> Your task
Find every line of the data below that has "beside" in it. Reply with the number only.
··· Recorded information
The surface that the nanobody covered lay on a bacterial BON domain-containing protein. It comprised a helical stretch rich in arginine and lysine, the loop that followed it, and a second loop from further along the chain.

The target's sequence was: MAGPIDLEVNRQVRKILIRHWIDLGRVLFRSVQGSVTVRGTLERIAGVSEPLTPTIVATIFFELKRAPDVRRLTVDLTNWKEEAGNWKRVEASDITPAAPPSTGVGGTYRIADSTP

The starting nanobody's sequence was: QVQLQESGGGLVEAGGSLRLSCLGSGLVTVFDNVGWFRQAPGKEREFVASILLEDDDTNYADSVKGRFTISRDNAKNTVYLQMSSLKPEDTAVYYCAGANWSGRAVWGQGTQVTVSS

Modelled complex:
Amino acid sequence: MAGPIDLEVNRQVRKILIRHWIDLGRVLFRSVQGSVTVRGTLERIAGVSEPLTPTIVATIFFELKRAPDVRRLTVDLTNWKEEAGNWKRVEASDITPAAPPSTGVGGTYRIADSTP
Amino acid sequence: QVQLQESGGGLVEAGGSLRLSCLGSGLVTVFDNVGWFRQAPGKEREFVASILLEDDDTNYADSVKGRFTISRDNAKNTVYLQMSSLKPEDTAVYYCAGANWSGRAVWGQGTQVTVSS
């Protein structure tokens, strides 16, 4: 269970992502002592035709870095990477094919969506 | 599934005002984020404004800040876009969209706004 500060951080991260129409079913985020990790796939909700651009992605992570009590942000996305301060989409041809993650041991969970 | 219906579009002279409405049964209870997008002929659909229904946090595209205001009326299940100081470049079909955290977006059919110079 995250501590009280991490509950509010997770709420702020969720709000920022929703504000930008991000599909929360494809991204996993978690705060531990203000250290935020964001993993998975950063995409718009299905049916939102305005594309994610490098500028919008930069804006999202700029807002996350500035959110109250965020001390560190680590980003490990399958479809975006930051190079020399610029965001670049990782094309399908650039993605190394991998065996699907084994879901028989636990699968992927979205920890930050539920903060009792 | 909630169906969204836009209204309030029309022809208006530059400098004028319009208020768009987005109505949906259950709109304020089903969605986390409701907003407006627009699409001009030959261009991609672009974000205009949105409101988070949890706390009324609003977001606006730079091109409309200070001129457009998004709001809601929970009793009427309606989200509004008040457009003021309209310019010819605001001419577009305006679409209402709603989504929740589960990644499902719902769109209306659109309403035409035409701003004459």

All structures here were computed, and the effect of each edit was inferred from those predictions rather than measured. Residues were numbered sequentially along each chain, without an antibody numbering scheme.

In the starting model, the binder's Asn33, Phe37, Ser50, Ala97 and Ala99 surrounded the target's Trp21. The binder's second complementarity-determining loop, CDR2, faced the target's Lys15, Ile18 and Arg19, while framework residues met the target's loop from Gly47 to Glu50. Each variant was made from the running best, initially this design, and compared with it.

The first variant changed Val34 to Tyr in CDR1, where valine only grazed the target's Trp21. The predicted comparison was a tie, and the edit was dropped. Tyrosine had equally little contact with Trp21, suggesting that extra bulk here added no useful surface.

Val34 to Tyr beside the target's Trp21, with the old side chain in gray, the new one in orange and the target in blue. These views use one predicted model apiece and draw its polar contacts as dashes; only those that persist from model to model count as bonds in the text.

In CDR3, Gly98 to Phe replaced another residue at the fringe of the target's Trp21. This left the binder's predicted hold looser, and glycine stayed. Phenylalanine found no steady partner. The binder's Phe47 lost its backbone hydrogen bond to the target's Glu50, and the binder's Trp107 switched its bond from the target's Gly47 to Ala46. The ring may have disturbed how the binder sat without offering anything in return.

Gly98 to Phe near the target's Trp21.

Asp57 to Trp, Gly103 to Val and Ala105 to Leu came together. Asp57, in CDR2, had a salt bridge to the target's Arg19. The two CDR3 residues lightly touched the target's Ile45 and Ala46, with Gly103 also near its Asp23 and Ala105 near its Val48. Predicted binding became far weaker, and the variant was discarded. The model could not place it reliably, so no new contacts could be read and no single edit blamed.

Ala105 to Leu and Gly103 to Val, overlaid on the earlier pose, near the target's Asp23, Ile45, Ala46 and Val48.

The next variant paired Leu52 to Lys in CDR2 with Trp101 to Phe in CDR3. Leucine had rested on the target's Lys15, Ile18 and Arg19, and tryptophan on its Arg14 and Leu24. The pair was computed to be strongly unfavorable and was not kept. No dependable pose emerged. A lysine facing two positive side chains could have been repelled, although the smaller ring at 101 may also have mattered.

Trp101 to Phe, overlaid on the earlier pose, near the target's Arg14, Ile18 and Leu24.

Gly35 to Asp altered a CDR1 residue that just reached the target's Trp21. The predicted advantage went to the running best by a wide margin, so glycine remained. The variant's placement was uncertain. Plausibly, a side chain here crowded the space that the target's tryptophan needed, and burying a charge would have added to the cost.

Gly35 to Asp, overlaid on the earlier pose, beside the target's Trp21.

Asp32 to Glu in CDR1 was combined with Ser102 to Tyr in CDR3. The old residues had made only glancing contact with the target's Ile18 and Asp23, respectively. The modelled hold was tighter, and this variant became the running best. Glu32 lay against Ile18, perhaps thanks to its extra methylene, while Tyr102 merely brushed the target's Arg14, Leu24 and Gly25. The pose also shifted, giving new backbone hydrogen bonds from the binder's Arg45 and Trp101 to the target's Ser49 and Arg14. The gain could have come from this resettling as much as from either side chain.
······
> Output below
2